- Type: Formation
- Unit of: Tule Group
- Thickness: 3 m (10 ft)

Lithology
- Primary: Mudstone
- Other: Conglomerate, gypsum

Location
- Coordinates: 33°09′50″N 101°47′38″W﻿ / ﻿33.164°N 101.794°W
- Region: Texas New Mexico
- Country: United States

Type section
- Named for: Tahoka, Texas
- Named by: Evans and Meade
- Year defined: 1945

= Tahoka Formation =

Geologic formation in Texas and New Mexico, US

The Tahoka Formation is a geological formation in Texas and New Mexico, which was emplaced in now-dry lakes during late Pleistocene wet periods.

== Location and nature ==

A number of playa lakes occur on the Llano Estacado between Texas and New Mexico, they are the easternmost such lakes in the United States. These basins such as Double Lakes, Guthrie Lake, Tahoka Lake and Twin Lakes apparently formed through fluvial erosion during wet and wind erosion during dry periods.

The Tahoka Formation consists of lake sediments that cover most of these basins when not covered by younger lake and wind-transported sediments. It is well preserved in the larger playas but also occurs across thousands of small playa depressions in the Southern High Plains and as far as Nall Playa in Oklahoma. At Arch Lake in New Mexico, it may cover a surface of over 50 mi2. At Illusion Lake, Lamb County, wind-driven deflation of Tahoka Formation deposits has formed a new lake basin.

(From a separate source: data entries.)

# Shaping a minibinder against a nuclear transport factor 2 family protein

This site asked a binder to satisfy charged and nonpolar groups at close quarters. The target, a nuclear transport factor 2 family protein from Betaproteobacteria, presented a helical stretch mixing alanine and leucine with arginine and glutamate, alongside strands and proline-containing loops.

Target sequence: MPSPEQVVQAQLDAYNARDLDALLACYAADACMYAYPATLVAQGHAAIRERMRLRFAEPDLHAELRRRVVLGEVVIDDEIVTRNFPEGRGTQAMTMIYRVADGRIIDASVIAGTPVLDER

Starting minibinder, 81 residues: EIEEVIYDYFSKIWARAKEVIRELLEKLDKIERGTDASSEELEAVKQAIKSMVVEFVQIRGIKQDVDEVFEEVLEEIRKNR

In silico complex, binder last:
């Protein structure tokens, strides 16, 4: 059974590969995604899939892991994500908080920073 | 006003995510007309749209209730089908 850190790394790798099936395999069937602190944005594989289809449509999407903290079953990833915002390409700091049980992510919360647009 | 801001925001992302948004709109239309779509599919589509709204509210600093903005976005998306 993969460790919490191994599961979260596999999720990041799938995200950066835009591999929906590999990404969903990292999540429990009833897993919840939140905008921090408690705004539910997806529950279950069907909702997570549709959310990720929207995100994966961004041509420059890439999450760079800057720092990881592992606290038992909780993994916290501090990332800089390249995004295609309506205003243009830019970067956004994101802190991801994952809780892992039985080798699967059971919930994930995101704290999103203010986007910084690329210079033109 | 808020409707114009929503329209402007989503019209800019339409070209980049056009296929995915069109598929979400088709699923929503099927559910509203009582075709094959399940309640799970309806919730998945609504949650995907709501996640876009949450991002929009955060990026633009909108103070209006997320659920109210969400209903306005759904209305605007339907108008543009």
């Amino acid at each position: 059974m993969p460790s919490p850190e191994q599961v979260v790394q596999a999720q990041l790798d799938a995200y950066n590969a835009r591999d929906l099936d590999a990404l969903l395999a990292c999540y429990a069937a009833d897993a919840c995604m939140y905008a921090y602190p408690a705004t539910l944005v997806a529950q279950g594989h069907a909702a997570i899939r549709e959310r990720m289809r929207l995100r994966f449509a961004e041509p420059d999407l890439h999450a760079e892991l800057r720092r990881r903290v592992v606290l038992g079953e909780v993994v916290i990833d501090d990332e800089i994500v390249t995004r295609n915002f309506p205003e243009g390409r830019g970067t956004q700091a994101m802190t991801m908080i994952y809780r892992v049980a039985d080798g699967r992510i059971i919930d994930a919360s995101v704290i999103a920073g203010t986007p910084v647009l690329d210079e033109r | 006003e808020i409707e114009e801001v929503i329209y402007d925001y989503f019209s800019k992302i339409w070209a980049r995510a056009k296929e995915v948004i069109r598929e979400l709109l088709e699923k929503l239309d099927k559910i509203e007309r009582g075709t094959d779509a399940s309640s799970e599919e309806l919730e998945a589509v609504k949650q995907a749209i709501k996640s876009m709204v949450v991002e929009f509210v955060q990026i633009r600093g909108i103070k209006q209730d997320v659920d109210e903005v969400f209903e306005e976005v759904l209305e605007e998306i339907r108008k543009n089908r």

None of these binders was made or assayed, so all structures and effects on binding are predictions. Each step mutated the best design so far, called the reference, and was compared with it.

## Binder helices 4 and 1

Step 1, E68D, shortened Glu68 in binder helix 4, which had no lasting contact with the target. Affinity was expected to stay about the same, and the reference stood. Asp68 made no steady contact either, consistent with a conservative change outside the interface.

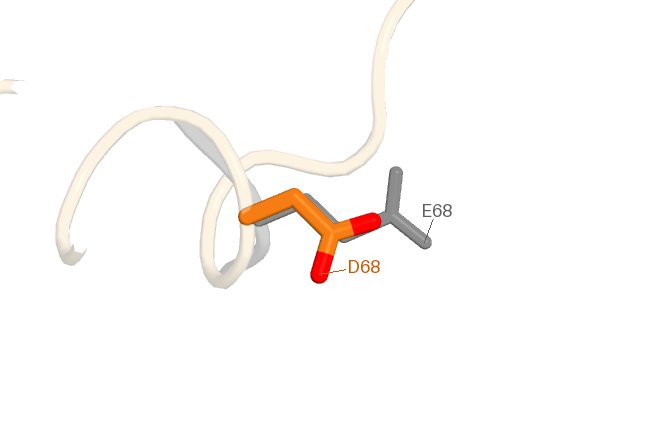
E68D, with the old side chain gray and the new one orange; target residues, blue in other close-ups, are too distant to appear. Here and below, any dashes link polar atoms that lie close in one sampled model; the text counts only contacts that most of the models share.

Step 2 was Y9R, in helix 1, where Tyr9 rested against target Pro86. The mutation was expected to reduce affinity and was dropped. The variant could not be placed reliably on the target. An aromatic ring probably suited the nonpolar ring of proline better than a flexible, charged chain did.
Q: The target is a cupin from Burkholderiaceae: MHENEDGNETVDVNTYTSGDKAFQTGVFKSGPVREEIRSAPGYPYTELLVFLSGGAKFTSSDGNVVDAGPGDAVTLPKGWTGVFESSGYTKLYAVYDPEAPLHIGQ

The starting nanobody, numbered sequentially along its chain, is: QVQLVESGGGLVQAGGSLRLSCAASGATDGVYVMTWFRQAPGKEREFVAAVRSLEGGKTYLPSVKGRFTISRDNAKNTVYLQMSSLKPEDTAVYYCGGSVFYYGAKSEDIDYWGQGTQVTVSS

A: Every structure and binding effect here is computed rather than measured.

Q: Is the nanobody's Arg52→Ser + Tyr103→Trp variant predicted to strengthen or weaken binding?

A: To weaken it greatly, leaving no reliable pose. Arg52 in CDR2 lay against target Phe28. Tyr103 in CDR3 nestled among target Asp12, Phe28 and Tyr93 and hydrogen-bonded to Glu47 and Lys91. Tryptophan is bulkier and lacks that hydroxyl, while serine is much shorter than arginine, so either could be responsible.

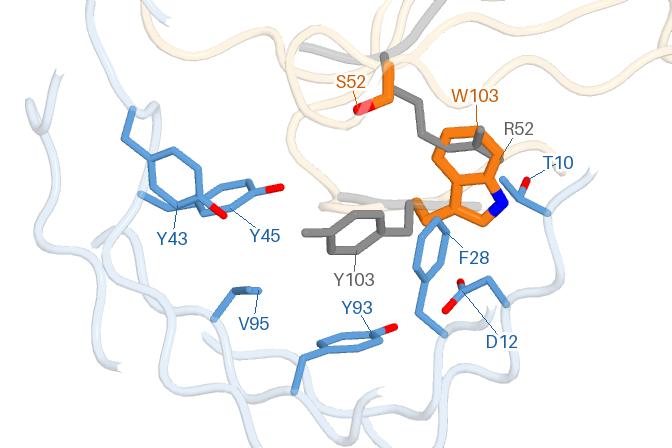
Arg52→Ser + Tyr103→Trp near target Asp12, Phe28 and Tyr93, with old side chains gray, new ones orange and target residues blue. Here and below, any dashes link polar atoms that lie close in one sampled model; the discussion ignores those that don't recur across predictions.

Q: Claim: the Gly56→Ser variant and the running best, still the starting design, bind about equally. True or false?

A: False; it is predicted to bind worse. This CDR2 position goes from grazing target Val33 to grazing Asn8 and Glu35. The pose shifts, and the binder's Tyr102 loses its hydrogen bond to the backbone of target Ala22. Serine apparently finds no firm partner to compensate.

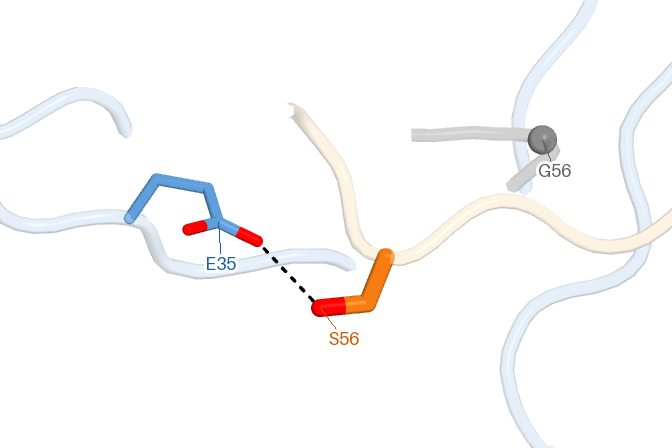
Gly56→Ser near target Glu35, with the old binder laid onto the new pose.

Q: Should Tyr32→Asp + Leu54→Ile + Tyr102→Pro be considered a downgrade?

It features clays deposited by river deltas and at shores but also muds deposited in the middle of lakes. The clays are accompanied by sand and are bentonitic; there is also gravel and gypsum. The mineral finchite (Sr(UO2)2(V2O8)*(H2O)5) was discovered in the Tahoka Formation. The Tahoka Formation was emplaced in perennial lakes. Limestones, later determined to be dolomite, have been used to correlate it across lake basins. The deposits are usually thin; at Tahoka Lake they reach thicknesses of 3 m. At at least one site, they are mined for gravel. The Tahoka Formation rocks appear to be derived from Cretaceous shales that were redeposited. After deposition, the Tahoka Formation rocks were tilted by differential subsidence.

== History of investigation ==

Initially, a "Tahoka clay" was defined in 1945 by G.L. Evans and G.E. Meade as clay deposits in former lakes, and named after Tahoka, Texas which is close to several of the lakes studied. A reference section was defined at Rich Lake, Lynn County. Reeves proposed in 1976 that the layer underlying the dolomite be redefined as the "Double Lake Formation", but the proposal was not accepted by Hall 2001.

== Correlations ==
The Tahoka Formation has been correlated to the Gamerco Formation in Gallup, New Mexico, the Jeddito Formation in the Hopi Reservation of Arizona, and the Neville Formation in the Big Bend Region, Texas. The "High Terrace" in the Plains is also correlative to the Tahoka Formation. A mudstone found in a pit at Blackwater Draw, Clovis, New Mexico, has also been related to the Tahoka Formation. Together with older formations it constitutes the Tule Group, which consists in sediments deposited within basins.

== Geochronology ==

The original research into the Tahoka clay suggested that it was deposited at the time of the Wisconsin glaciation, a finding later supported by radiocarbon dating. At the time, pluvial lakes such as Lake Estancia in present-day New Mexico reached highstands across the American Southwest, and a wetter climate with increased runoff is also recorded from west of the Llano Estacado. The Cary, Tazewell or Woodfordian glacial advances may be correlated to the Tahoka Formation.

== Environmental conditions at deposition ==

During the Pleistocene until 12,000 radiocarbon years ago, the lakes on the Llano Estacado were filled with water and drained through creeks like Yellowhouse Draw towards the Caprock Escarpment to the southeast. Clay deposits accumulated in these lakes, which are the easternmost pluvial lakes in the United States. A brief lowstand may be responsible for the emplacement of the dolomite.

At the time of emplacement of the Tahoka Formation, the climate was colder and wetter than today as part of the "Tahoka Pluvial" and other moist episodes. The region was covered by sagebrush grassland like most of the American Southwest at the time. Pollen data were used to propose that at the time when the Tahoka Formation was emplaced, the region was covered with polar forests during two stages. This theory that the present-day prairies were forested drew a lot of attention but later research showed that the pollen data were artifacts.

There are fossil molluscs and vertebrates in the Tahoka deposits. Bison fossils have been found in the Tahoka clay, and camels, horses, glyptodons and mammoths lived during that time. In some places, bison bones form extensive beds such as at Silver Lake in Hockley County.